BRIEF:
From the entries below, retype only the lines from the one with "All structures and binding effects" through the one with "R25V is predicted", exactly as written.

RECORDS FOR THE EXERCISE:
------------
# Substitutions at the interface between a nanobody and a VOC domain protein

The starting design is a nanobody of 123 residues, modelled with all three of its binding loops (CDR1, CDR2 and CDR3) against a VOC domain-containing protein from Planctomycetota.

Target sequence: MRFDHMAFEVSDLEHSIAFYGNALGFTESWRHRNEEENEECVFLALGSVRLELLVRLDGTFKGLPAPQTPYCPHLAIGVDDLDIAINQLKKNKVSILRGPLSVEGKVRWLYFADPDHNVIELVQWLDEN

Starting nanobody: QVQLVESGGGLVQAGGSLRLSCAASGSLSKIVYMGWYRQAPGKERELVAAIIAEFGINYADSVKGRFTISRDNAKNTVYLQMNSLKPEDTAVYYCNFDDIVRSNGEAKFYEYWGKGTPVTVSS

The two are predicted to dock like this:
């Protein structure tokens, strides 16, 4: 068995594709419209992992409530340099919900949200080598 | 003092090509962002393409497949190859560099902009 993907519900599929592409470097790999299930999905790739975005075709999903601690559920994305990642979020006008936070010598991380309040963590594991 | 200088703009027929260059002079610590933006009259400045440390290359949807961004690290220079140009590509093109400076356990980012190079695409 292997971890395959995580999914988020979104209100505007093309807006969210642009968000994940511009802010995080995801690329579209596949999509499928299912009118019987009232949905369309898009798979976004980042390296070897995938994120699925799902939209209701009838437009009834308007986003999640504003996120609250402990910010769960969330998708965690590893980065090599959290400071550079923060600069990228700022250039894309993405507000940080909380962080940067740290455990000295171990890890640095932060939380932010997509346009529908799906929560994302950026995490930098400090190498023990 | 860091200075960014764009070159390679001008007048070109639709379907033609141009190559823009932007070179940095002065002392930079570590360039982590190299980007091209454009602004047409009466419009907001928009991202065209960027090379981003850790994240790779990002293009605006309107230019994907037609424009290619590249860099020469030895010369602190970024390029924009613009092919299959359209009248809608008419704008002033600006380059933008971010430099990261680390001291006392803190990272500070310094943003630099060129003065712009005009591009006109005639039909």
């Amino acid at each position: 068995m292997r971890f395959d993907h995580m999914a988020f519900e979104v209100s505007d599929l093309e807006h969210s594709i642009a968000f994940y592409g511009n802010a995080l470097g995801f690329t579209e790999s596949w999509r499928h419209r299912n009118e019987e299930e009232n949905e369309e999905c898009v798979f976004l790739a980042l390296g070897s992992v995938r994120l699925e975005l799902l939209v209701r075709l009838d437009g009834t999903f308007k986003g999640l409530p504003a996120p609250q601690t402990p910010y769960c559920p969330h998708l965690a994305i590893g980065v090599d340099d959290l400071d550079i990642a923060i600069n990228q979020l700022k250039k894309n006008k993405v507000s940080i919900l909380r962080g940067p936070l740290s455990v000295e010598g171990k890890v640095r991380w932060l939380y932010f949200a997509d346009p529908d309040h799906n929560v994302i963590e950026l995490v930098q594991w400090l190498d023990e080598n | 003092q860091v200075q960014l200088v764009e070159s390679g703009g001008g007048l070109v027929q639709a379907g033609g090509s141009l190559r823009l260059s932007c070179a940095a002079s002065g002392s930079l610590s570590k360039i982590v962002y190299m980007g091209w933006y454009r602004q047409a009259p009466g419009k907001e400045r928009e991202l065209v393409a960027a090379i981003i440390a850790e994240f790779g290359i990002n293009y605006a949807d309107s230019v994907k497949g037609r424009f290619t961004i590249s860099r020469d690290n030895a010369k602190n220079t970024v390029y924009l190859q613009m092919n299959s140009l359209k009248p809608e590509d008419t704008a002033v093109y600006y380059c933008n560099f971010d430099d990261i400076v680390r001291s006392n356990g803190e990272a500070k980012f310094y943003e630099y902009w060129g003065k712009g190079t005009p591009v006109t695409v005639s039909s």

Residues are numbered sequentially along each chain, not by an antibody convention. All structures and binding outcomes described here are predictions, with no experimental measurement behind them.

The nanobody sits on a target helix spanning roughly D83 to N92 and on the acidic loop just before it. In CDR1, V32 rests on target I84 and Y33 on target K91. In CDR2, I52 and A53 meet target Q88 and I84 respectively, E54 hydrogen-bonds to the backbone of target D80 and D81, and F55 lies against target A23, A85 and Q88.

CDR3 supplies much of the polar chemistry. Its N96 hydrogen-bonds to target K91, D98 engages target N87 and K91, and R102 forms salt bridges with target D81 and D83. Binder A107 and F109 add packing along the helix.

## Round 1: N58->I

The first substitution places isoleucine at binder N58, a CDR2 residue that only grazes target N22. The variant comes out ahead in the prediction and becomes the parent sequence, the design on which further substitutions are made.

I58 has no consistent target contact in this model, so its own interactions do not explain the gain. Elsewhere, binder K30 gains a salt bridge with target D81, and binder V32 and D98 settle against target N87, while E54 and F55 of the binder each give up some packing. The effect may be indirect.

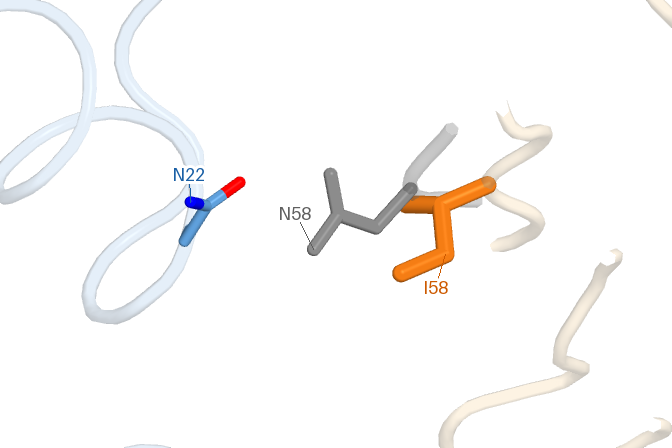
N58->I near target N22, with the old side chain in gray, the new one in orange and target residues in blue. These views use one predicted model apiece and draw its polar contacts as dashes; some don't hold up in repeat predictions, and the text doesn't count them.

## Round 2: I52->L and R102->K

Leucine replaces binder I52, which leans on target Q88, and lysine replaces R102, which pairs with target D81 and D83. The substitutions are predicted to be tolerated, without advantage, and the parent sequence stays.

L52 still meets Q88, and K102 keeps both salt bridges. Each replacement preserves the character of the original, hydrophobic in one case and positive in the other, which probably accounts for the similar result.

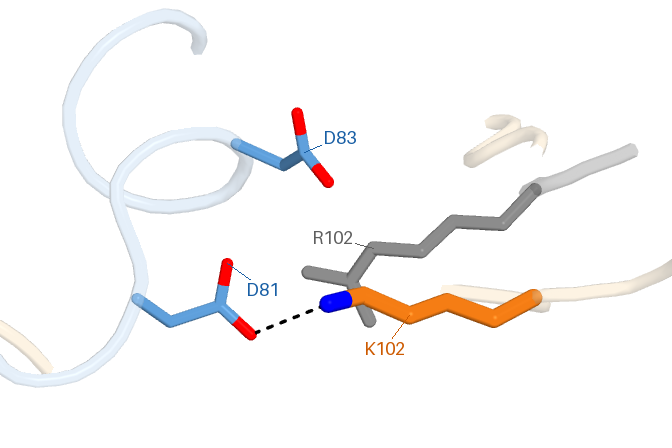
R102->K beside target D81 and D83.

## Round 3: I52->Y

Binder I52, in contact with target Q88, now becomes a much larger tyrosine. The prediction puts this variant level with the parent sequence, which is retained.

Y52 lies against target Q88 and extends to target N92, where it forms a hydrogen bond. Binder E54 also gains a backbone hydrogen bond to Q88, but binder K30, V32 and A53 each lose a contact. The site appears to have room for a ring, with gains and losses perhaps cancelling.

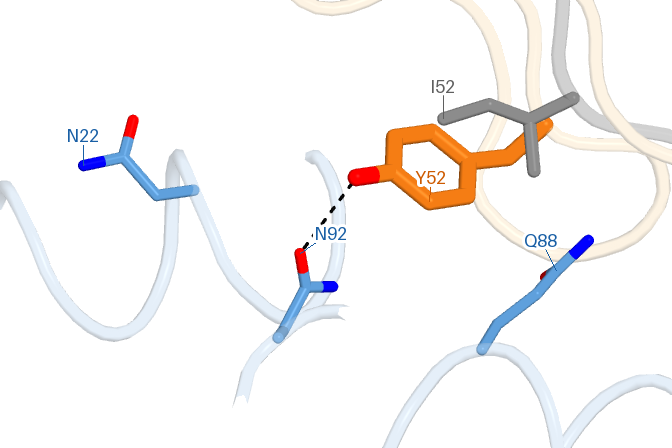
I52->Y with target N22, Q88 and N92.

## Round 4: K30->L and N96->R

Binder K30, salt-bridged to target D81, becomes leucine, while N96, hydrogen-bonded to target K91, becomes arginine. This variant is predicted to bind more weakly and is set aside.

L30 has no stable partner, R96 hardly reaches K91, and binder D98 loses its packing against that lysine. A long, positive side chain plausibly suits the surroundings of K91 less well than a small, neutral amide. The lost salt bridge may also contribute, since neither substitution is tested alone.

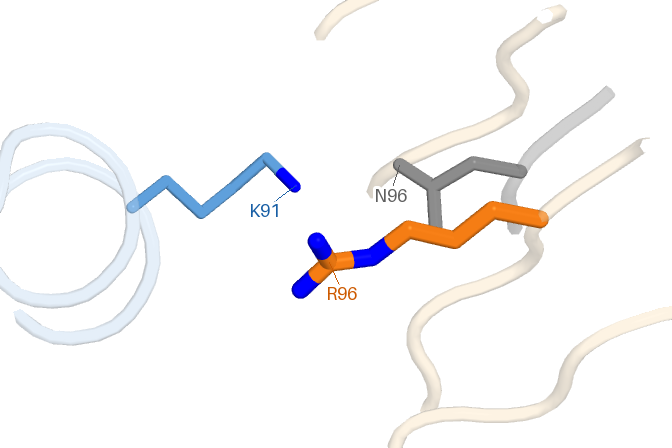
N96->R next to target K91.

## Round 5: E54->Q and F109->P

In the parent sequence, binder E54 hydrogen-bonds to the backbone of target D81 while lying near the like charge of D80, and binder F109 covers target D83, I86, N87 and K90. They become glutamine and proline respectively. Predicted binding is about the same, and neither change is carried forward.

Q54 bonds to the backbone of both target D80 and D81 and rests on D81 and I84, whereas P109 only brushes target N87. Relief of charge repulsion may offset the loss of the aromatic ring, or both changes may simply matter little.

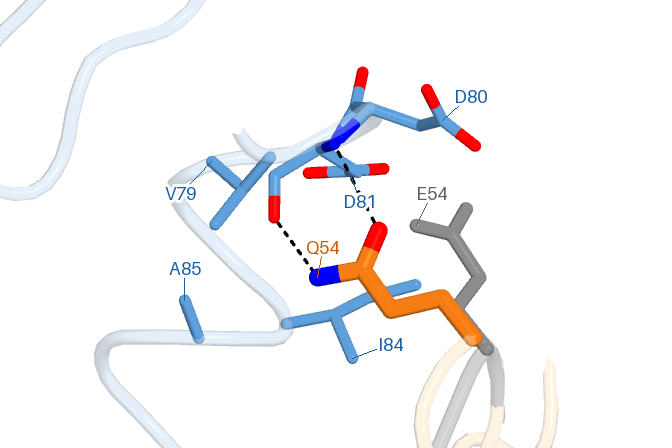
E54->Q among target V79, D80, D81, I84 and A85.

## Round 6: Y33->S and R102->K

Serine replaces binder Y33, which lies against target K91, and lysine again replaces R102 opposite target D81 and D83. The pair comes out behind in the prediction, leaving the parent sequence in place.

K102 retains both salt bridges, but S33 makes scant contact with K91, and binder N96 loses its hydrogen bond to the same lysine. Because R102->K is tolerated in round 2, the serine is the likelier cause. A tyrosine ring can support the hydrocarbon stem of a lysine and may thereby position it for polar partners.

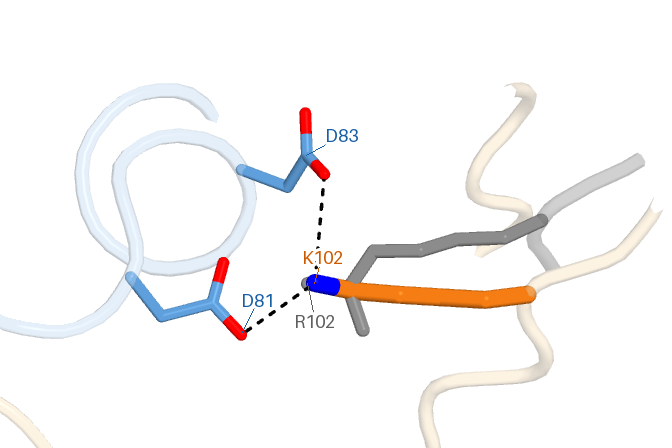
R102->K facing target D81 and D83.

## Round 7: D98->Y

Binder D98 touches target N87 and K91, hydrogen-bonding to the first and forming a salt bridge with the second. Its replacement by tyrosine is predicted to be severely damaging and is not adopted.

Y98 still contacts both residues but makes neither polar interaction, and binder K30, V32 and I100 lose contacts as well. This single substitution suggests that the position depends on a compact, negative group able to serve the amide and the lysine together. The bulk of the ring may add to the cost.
------------
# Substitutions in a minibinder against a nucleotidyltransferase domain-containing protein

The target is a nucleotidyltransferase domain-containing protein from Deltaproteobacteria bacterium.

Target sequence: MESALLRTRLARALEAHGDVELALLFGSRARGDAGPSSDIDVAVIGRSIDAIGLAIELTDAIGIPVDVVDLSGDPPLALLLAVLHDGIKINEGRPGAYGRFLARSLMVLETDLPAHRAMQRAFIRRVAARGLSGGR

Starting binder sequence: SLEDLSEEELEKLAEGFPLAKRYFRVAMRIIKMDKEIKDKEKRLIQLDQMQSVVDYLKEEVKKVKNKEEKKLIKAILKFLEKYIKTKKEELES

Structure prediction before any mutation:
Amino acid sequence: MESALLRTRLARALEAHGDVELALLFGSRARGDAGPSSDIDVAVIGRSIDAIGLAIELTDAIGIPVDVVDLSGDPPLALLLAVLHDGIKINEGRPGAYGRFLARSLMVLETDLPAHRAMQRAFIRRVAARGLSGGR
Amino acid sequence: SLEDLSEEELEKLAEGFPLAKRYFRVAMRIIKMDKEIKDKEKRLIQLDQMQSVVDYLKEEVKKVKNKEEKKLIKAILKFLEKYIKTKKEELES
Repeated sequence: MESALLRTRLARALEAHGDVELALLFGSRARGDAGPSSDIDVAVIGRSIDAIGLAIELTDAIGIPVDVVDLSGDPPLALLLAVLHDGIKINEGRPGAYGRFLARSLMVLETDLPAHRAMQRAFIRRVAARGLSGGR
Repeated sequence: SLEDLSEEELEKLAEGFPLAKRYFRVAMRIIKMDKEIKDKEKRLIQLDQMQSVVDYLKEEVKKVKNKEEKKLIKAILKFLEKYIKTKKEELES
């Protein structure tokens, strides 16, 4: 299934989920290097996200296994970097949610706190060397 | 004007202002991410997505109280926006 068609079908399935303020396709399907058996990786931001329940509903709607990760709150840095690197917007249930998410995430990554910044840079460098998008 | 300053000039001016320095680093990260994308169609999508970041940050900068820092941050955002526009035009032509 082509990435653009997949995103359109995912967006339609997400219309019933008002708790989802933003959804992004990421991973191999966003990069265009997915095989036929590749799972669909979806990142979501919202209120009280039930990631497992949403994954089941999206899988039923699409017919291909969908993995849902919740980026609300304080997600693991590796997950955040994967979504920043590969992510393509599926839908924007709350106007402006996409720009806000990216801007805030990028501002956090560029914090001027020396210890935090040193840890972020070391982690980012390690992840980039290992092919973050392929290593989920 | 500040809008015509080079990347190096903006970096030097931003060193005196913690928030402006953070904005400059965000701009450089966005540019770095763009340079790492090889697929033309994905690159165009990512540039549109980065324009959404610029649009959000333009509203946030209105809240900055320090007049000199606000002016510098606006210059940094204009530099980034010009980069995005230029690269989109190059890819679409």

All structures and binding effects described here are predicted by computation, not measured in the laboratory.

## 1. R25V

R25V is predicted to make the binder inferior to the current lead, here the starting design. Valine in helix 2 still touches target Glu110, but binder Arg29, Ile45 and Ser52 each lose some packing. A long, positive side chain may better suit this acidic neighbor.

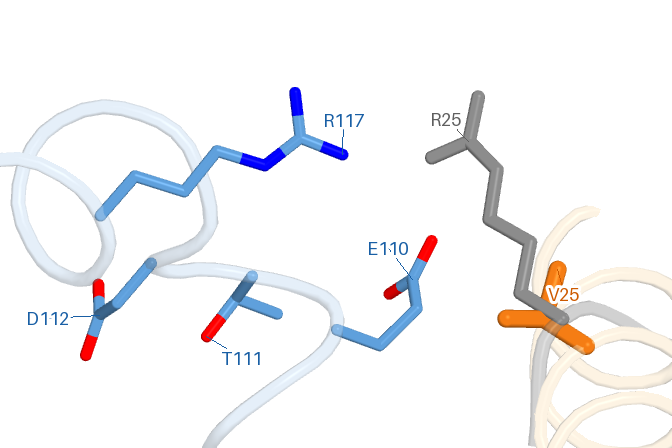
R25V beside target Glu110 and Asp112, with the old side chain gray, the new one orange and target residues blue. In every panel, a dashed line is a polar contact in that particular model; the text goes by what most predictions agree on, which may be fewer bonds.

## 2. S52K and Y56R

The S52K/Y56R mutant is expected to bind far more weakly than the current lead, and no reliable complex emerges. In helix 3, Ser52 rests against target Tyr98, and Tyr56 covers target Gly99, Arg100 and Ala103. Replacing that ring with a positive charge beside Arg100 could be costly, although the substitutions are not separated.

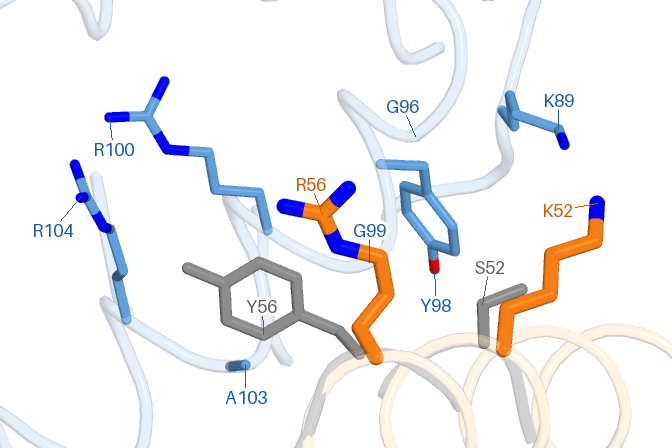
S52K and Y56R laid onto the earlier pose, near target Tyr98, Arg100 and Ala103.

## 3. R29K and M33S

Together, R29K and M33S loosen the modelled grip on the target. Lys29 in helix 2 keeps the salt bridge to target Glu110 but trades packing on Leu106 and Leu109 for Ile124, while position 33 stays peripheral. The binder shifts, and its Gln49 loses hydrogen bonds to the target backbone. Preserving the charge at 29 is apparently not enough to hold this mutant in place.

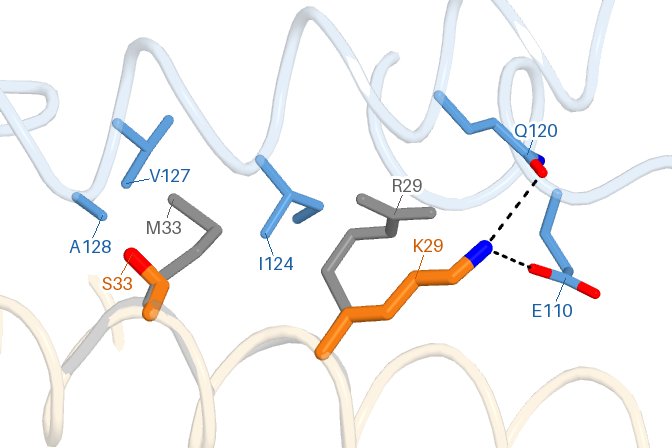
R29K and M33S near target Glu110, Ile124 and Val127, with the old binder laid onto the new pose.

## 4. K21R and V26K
------------
RESULT:
All structures and binding effects described here are predicted by computation, not measured in the laboratory.

## 1. R25V

R25V is predicted to make the binder inferior to the current lead, here the starting design. Valine in helix 2 still touches target Glu110, but binder Arg29, Ile45 and Ser52 each lose some packing. A long, positive side chain may better suit this acidic neighbor.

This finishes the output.